Second, according to FactSet's Executive Vice President Michael Frankenfield, the financial information services industry is consolidating. On a conference call, he outlined:
The days where users had multiple platforms on their desks are behind us, and it's common for firms to reduce the number of platforms that each user has.
This brings good and bad news for FactSet. It's good as it helps FactSet retain clients, because it's a larger player and can offer a wider range of products than a small firm can. Indeed, its client retention ratio was greater than 95% of ASV in the last quarter.
However, it's bad news because it makes it harder to sell products into other firms customers. In fact, Thomson Reuters shut down a product recently, and according to FactSet's management, when Thomson's product platform "went away, that workflow went to other products that were on their desk" without a new product replacing it.

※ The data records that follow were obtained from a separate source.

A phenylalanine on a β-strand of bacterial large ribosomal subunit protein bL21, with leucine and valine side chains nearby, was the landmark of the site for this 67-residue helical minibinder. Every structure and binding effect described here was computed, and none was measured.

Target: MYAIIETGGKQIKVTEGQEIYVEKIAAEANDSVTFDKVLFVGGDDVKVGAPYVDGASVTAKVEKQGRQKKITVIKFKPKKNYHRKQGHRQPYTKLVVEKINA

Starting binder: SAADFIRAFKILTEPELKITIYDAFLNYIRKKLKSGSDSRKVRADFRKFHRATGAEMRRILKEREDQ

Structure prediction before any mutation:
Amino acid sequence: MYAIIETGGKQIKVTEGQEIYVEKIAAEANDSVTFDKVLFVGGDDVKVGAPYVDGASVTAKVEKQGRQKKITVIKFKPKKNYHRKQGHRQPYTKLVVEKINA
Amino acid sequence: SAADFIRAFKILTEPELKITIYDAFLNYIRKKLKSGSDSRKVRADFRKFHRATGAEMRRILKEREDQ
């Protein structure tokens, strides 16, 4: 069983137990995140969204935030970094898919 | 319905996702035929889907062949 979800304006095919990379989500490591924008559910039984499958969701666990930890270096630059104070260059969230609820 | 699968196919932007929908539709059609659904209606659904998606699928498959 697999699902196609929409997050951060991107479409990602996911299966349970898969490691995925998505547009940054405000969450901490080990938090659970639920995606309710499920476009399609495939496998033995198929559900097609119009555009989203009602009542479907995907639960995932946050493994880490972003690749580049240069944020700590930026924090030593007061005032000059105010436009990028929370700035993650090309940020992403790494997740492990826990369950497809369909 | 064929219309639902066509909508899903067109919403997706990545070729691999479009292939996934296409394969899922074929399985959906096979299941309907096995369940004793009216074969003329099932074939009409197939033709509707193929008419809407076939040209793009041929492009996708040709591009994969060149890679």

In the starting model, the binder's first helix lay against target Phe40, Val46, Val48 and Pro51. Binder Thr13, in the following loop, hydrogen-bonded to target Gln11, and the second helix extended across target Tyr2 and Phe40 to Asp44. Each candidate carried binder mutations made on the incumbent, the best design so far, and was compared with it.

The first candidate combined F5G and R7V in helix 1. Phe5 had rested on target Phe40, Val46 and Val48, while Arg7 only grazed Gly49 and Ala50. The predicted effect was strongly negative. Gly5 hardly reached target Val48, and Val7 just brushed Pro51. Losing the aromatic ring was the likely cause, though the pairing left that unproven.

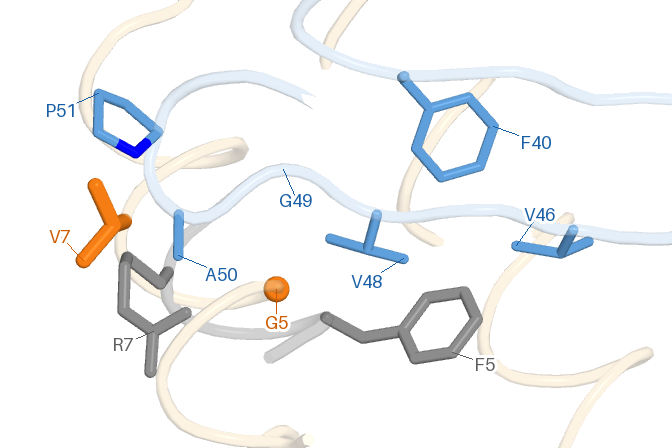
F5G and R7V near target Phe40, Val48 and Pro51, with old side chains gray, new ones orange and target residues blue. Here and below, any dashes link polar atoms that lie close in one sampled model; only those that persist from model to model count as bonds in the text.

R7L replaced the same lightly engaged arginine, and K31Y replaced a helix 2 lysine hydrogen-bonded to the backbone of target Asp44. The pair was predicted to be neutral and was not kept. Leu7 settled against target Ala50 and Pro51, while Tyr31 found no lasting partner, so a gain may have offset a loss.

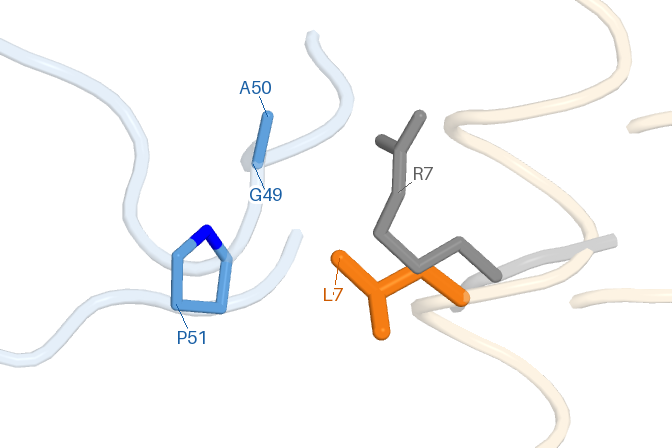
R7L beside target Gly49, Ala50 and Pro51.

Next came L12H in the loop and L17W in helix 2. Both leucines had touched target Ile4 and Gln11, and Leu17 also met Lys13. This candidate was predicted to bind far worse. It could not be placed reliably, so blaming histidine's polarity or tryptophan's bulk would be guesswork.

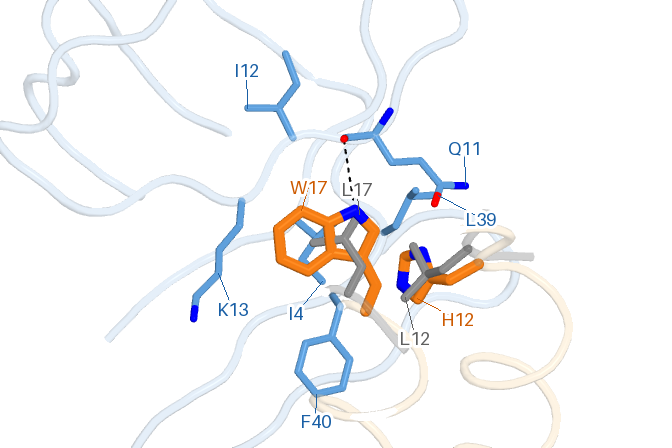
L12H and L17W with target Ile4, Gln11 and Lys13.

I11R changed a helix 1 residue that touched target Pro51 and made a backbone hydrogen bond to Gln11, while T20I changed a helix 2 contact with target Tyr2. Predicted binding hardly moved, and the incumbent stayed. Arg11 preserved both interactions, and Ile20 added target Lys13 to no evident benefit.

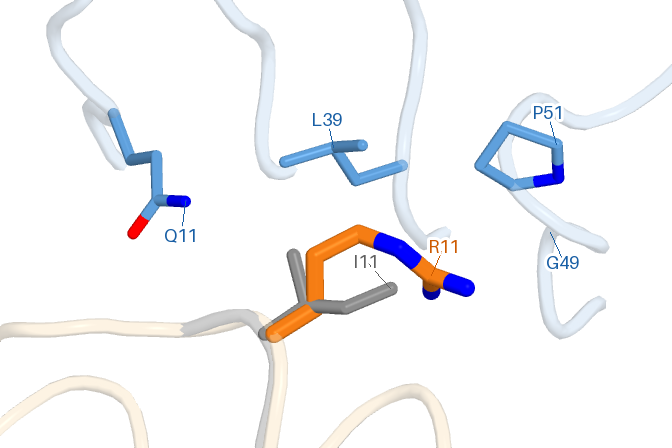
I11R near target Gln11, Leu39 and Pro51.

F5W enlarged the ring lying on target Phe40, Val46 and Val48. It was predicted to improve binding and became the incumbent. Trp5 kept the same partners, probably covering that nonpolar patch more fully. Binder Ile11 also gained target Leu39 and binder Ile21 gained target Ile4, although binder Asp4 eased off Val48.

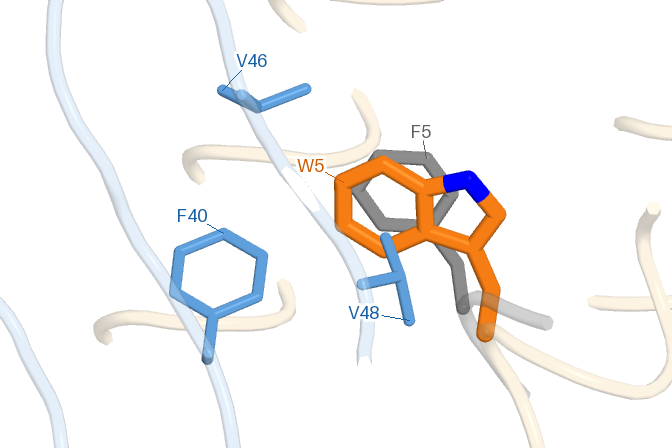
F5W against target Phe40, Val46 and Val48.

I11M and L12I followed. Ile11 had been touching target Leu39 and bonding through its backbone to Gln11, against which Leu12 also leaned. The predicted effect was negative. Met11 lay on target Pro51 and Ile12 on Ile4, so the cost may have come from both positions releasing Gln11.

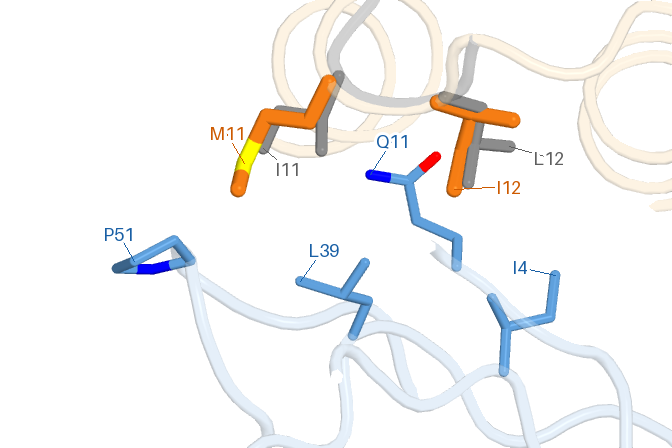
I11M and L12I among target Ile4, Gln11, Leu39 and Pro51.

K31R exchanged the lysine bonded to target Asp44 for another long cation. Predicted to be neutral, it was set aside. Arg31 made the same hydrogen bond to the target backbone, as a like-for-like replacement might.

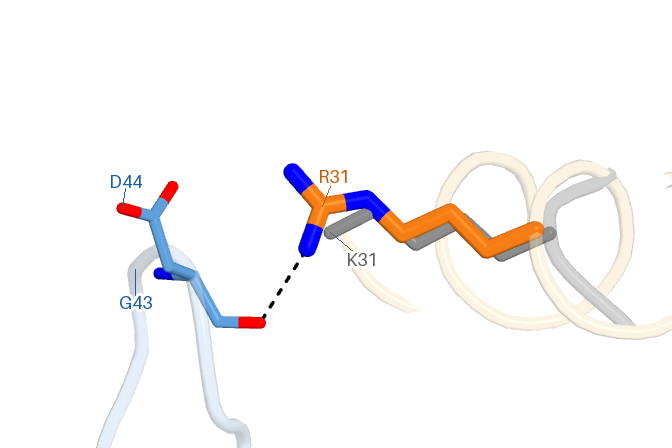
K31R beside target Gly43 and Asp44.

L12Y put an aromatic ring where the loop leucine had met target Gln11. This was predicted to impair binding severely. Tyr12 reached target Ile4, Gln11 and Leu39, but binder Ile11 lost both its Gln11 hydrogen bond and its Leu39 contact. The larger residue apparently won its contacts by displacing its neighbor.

Third, FactSet may well be suffering the effects of increased competition. As noted above, the days of analysts and brokers cherry-picking various platforms appear to be over, and this implies a smaller pie for Thomson Reuters, FactSet, Bloomberg, and Standard & Poor's to fight over. In addition, Thomson Reuter's scale (it's more than eight times the size of FactSet) means it can afford to bundle its research solutions to customers.
Financial environmental changes affecting FactSet and Morningstar
The fourth issue relates to the industry backdrop. At the start of the year, FactSet generated 19% of its revenue from sell-side research, but that has now fallen to 17.8%. The sell side (primarily mergers & acquisitions and advisory and sell-side equity research) is somewhat affected by takeover activity and the ability for sell-side firms to sell the research. If this turns out to be a structural rather than a cyclical issue, then prospects for the sell-side look dim.
On a more positive note, FactSet is seeing good growth from its wealth management solutions, and especially with portfolio analytics. This is somewhat expected given a strong equity market, and Morningstar is benefiting, too. Morningstar's solutions are more weighted toward investment and wealth managers, and it saw its investment management revenue increase 11.4% in the last quarter.
The bottom line
Frankly, it's become hard to tell whether FactSet is going to be a major beneficiary of another good year in equity markets. This makes investing in the stock somewhat problematic. If markets turn down, then FactSet will surely suffer, too, but if equity markets have a good year, there's no guarantee FactSet will inordinately benefit. On a forward P/E ratio of nearly 22 times earnings to August 2014, the stock is hardly a great value for this kind of proposition.